Task instructions
If a line comes after the one containing "The target is", leave it out; copy every line before it, and that line too, exactly as written, starting from the first line of the entries.

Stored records
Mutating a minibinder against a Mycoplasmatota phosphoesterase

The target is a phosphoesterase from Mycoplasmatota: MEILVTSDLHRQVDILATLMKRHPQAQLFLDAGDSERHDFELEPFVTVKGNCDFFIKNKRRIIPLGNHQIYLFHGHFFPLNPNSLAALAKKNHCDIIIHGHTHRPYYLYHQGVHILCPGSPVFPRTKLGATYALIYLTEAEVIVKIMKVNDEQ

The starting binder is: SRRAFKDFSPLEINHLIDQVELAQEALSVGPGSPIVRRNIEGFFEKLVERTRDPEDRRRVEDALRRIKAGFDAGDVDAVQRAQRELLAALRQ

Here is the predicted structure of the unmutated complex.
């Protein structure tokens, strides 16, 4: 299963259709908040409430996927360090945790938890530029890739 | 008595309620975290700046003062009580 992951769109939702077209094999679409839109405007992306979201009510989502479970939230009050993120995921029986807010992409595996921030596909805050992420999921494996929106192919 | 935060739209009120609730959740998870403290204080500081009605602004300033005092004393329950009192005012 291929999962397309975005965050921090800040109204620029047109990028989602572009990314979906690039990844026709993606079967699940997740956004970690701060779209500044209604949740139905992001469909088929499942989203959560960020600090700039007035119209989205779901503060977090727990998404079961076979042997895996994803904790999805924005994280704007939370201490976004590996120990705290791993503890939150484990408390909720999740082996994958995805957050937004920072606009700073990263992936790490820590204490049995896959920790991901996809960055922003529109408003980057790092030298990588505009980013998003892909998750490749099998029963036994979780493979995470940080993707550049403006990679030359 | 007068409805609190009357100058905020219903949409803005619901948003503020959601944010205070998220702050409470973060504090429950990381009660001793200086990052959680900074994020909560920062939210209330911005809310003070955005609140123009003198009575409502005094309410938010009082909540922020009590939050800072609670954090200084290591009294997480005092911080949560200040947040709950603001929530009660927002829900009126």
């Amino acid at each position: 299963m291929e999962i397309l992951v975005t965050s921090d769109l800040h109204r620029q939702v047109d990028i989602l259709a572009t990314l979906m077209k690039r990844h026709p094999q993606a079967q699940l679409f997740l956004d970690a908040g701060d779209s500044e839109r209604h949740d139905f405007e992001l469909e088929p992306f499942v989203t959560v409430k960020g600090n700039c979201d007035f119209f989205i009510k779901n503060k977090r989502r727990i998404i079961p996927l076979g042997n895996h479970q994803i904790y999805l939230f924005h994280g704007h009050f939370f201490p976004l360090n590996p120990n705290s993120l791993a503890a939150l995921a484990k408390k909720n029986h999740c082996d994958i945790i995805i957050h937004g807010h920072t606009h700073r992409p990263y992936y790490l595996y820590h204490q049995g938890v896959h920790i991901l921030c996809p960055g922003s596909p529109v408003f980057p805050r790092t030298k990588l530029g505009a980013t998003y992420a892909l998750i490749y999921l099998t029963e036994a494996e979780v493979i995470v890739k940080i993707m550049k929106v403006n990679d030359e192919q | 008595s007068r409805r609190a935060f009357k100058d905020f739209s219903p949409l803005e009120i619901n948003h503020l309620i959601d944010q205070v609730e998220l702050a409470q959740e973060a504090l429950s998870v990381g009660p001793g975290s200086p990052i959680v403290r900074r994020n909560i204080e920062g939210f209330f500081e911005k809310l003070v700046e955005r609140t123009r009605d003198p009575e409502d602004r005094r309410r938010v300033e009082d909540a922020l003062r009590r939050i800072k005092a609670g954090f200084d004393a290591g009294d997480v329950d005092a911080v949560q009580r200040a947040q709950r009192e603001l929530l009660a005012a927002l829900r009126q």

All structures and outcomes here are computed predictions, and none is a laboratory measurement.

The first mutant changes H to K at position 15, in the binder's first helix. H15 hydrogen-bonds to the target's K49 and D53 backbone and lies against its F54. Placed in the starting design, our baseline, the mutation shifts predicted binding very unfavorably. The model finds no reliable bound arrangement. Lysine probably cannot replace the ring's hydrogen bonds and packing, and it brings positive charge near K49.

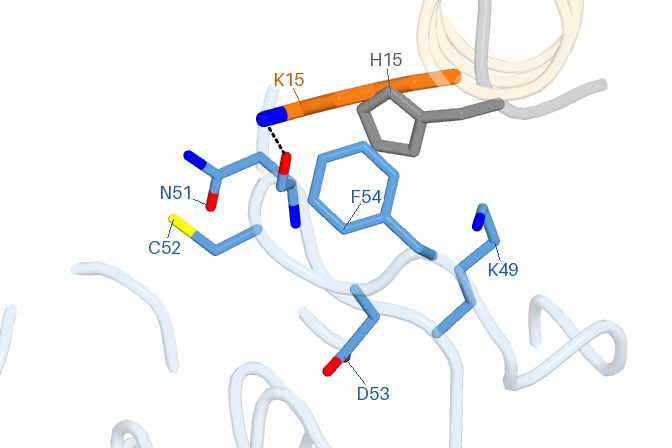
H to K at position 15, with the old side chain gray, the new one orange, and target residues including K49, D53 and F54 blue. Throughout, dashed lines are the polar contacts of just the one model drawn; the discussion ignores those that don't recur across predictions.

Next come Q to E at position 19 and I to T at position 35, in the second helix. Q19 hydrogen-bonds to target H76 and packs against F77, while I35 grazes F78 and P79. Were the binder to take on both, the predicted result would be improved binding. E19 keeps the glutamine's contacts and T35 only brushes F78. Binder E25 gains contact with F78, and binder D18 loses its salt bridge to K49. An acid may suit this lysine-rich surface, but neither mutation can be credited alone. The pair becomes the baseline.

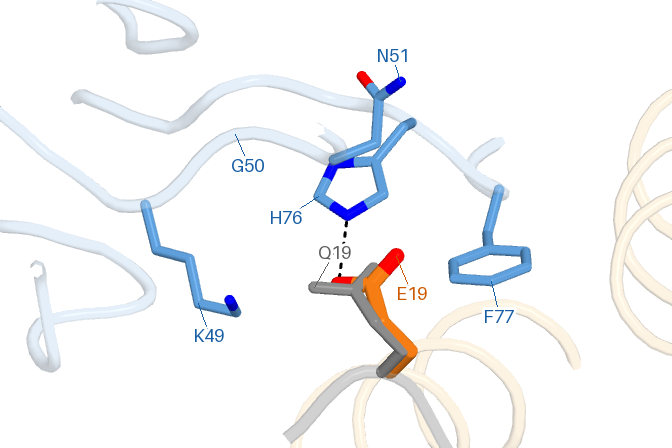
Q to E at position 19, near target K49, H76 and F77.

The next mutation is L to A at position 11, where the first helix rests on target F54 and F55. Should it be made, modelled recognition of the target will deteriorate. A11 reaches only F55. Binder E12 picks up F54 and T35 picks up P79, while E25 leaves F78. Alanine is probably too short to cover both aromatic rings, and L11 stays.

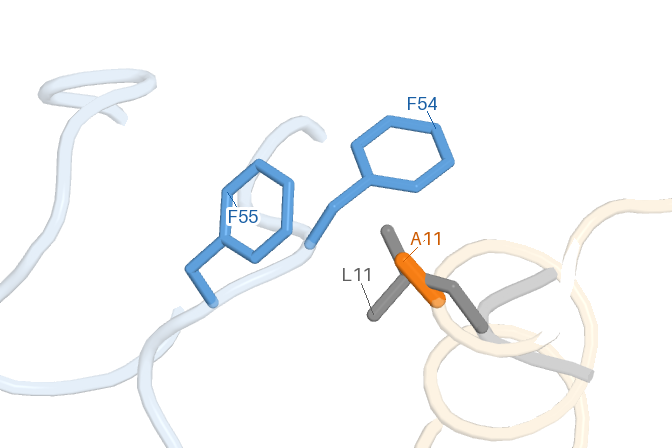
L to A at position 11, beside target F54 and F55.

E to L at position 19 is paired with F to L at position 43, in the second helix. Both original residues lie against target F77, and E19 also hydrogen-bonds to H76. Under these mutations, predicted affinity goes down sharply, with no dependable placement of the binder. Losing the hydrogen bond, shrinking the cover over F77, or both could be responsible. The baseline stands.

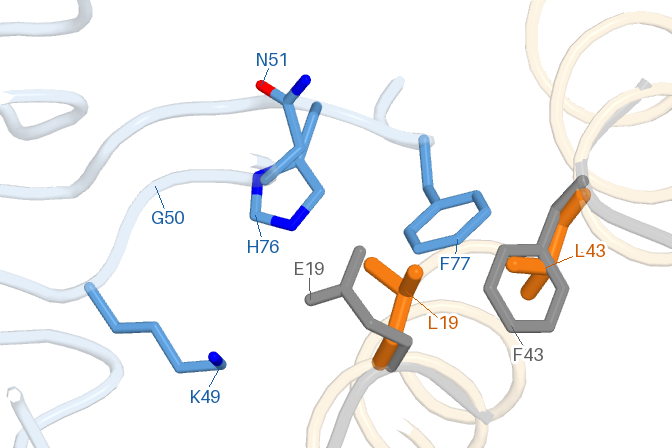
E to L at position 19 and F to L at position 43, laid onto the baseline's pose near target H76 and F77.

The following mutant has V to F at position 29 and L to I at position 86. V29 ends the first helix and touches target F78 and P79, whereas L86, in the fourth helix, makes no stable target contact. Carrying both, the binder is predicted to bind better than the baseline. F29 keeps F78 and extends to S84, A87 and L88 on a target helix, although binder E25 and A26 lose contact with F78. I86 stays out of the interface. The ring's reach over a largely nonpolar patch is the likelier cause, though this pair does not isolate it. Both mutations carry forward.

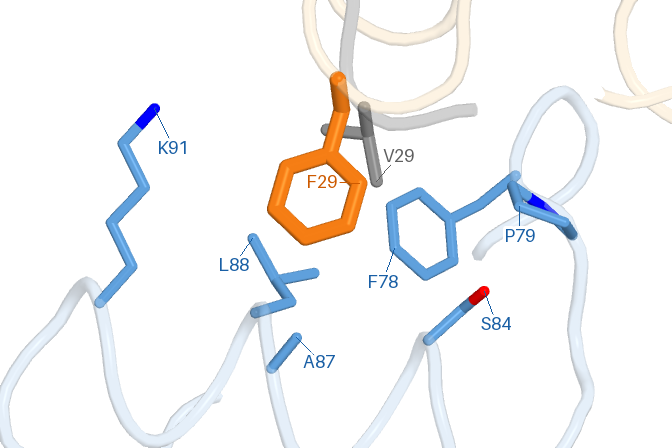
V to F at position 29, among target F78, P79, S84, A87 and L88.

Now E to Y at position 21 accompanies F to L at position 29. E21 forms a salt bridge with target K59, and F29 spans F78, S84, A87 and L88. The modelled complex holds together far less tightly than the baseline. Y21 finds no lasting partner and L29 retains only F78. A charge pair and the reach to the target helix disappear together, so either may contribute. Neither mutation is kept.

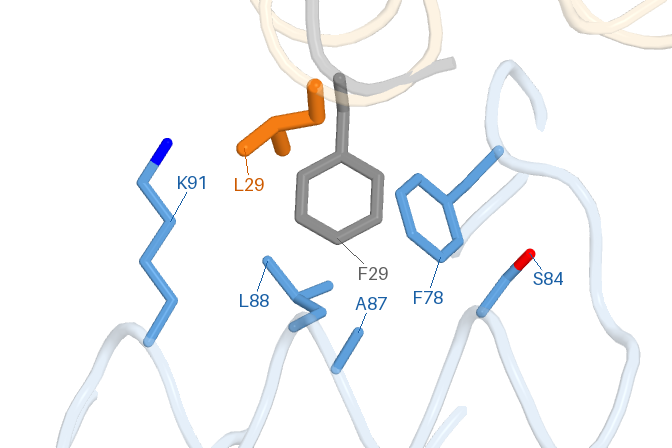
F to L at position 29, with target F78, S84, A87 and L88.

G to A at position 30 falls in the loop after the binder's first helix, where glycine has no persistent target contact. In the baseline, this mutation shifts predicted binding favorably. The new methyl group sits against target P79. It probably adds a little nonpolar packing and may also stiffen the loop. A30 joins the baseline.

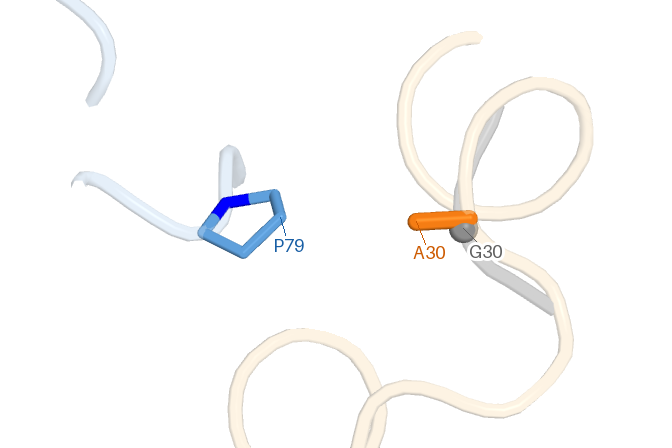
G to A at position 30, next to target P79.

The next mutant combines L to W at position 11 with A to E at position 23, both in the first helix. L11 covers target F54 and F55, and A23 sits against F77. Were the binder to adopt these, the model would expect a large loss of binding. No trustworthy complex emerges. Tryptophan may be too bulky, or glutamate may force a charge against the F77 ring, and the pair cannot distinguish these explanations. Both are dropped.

Solution to the exercise
Mutating a minibinder against a Mycoplasmatota phosphoesterase

The target is a phosphoesterase from Mycoplasmatota: MEILVTSDLHRQVDILATLMKRHPQAQLFLDAGDSERHDFELEPFVTVKGNCDFFIKNKRRIIPLGNHQIYLFHGHFFPLNPNSLAALAKKNHCDIIIHGHTHRPYYLYHQGVHILCPGSPVFPRTKLGATYALIYLTEAEVIVKIMKVNDEQ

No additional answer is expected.